Parece evidente que la inmensa mayoría de los españoles ha aceptado con resignación las incomodidades que comporta intentar recuperar su actividad cotidiana con las medidas indispensables para evitar el contagio del virus. Resulta sobrecogedor contemplar cómo ha cambiado el paisaje urbano en todas las poblaciones. Además del significativo cambio de atuendo que supone llevar la mascarilla a todas partes, nuevos hábitos sociales se han incorporado tras la dura experiencia que ha supuesto el período de confinamiento.

La pandemia nos ha hecho en muchos casos más educados en nuestro comportamiento social al obligarnos a entender nuestra cercanía a otras personas a las que debemos exigir el mismo respeto que nosotros debemos mostrarles.
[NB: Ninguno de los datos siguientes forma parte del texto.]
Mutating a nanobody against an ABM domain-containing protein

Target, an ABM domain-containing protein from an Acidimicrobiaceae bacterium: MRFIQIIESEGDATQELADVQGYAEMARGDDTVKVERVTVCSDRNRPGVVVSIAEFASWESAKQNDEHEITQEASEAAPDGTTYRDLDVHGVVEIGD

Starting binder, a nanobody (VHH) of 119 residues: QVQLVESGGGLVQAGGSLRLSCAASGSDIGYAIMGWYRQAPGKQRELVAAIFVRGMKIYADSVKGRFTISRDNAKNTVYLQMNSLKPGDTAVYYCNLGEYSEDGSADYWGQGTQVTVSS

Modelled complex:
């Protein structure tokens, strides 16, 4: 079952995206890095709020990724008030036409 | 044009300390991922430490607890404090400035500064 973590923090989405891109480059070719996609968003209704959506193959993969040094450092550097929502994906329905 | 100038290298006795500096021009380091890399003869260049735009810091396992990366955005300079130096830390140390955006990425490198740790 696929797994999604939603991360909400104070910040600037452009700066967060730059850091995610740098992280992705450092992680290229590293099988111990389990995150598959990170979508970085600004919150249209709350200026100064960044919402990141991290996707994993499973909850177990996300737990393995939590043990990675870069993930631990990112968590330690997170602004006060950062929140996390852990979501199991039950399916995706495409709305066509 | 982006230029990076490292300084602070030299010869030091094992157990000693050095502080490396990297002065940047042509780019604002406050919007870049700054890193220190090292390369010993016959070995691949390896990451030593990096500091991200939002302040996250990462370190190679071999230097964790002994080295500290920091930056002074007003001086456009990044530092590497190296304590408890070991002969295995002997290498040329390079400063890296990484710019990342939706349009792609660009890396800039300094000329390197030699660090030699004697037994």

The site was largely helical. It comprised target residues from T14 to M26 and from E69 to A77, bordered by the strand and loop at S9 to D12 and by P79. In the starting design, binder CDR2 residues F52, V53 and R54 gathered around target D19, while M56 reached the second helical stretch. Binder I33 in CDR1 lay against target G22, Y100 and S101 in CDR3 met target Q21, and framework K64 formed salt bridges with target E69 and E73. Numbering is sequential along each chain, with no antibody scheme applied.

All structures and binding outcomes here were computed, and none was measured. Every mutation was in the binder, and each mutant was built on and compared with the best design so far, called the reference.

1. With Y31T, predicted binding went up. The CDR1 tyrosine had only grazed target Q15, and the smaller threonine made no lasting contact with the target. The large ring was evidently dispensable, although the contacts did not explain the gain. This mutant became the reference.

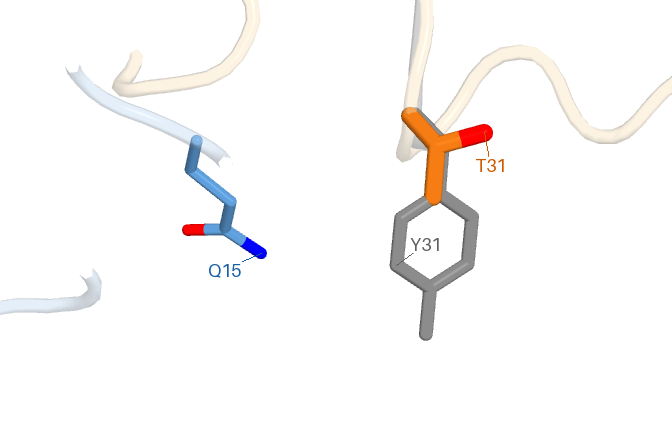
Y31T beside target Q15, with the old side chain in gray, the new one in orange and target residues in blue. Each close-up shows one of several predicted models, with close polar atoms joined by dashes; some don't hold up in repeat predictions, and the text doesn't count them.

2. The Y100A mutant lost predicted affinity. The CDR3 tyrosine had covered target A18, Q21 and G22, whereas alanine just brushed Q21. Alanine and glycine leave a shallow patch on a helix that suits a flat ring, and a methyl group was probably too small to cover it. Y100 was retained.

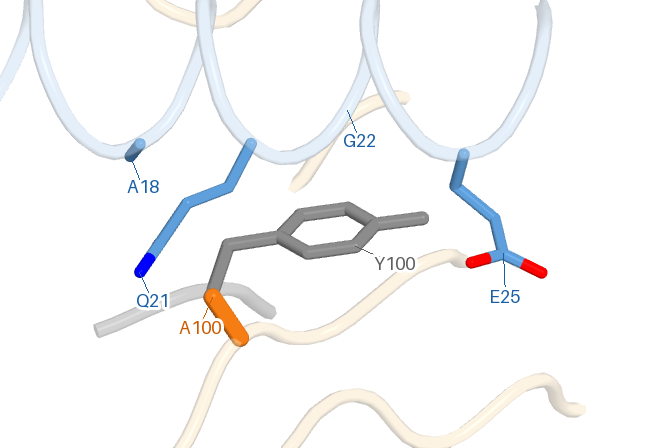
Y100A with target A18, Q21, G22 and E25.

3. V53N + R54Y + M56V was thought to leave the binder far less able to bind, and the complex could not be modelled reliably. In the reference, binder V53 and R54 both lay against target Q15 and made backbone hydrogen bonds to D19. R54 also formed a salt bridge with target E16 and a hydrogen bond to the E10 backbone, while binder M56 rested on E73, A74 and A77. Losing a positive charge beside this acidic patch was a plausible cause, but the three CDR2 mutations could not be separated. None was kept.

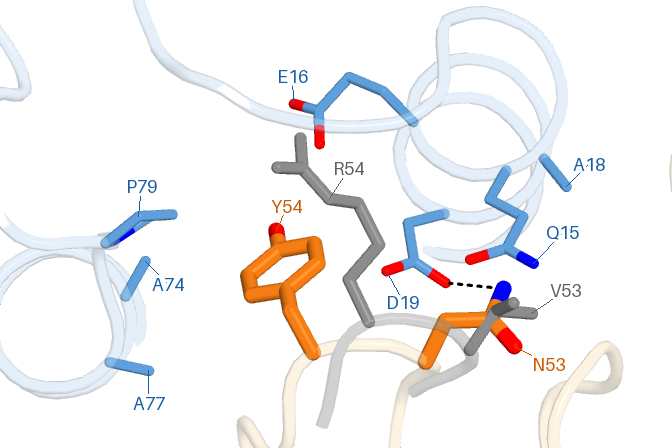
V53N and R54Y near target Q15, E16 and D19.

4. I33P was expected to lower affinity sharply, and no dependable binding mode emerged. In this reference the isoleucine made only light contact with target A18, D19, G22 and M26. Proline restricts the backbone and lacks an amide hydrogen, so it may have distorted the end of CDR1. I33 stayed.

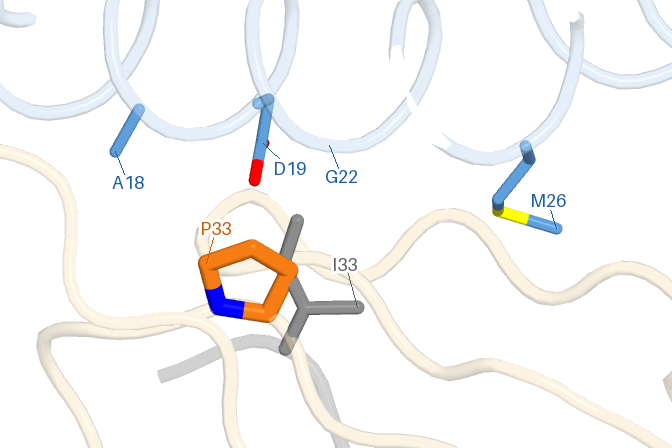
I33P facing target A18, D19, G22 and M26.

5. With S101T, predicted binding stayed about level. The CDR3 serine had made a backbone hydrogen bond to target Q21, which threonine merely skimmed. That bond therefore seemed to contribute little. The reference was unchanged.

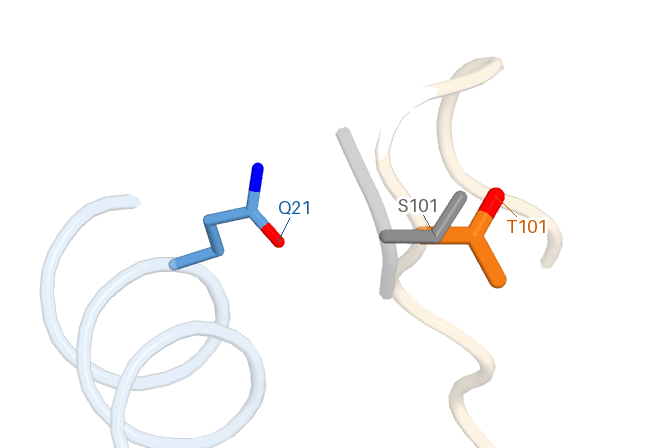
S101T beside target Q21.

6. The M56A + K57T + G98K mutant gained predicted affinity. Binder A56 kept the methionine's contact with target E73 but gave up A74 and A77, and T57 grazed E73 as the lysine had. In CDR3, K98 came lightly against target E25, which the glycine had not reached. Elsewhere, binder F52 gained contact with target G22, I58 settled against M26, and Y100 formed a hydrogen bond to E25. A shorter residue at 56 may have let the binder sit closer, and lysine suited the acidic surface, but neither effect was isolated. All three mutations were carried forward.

Hemos perdido efusividad en nuestra manera de relacionarnos, pero posiblemente valoramos con mayor intensidad el placer de compartir situaciones junto a personas de nuestro entorno.

La estulticia no es patrimonio de los españoles, pero con esto del coronavirus también han aparecido severos brotes de estupidez humana en nuestro país. Las bajadas al sótano se producen a todos los niveles de la escala social, desde el clásico grupo de chavales de botellón en un parque de cualquier ciudad, hasta los que se juntan a bailar en la cubierta del yate. Muchas voces demandan medidas más rígidas por parte de las administraciones. Todos los grandes avances en nuestros hábitos sociales han sido impuestos, como el carnet por puntos o la ley antitabaco.

Parece como si existiera una ley no escrita según la cual los españoles sabemos que tenemos que hacer algo pero que tampoco hay que adelantarse más de la cuenta. La idea es que a, aunque parezca razonable, hasta que no nos lo impongan es que tampoco está tan claro. El mayor problema es cuando es la propia administración la que decide encabezar la irresponsabilidad. La presidenta de Madrid sigue manteniendo a estas alturas que no hay necesidad de hacer obligatorio el uso de la mascarilla. Cada vez que veo por las calles a gente que con cierto toque de orgullo camina sin mascarilla, me viene a la cabeza la imagen de Isabel Díaz Ayuso bajando sola al sótano, pegada a la pared y con una pequeña linterna en la mano.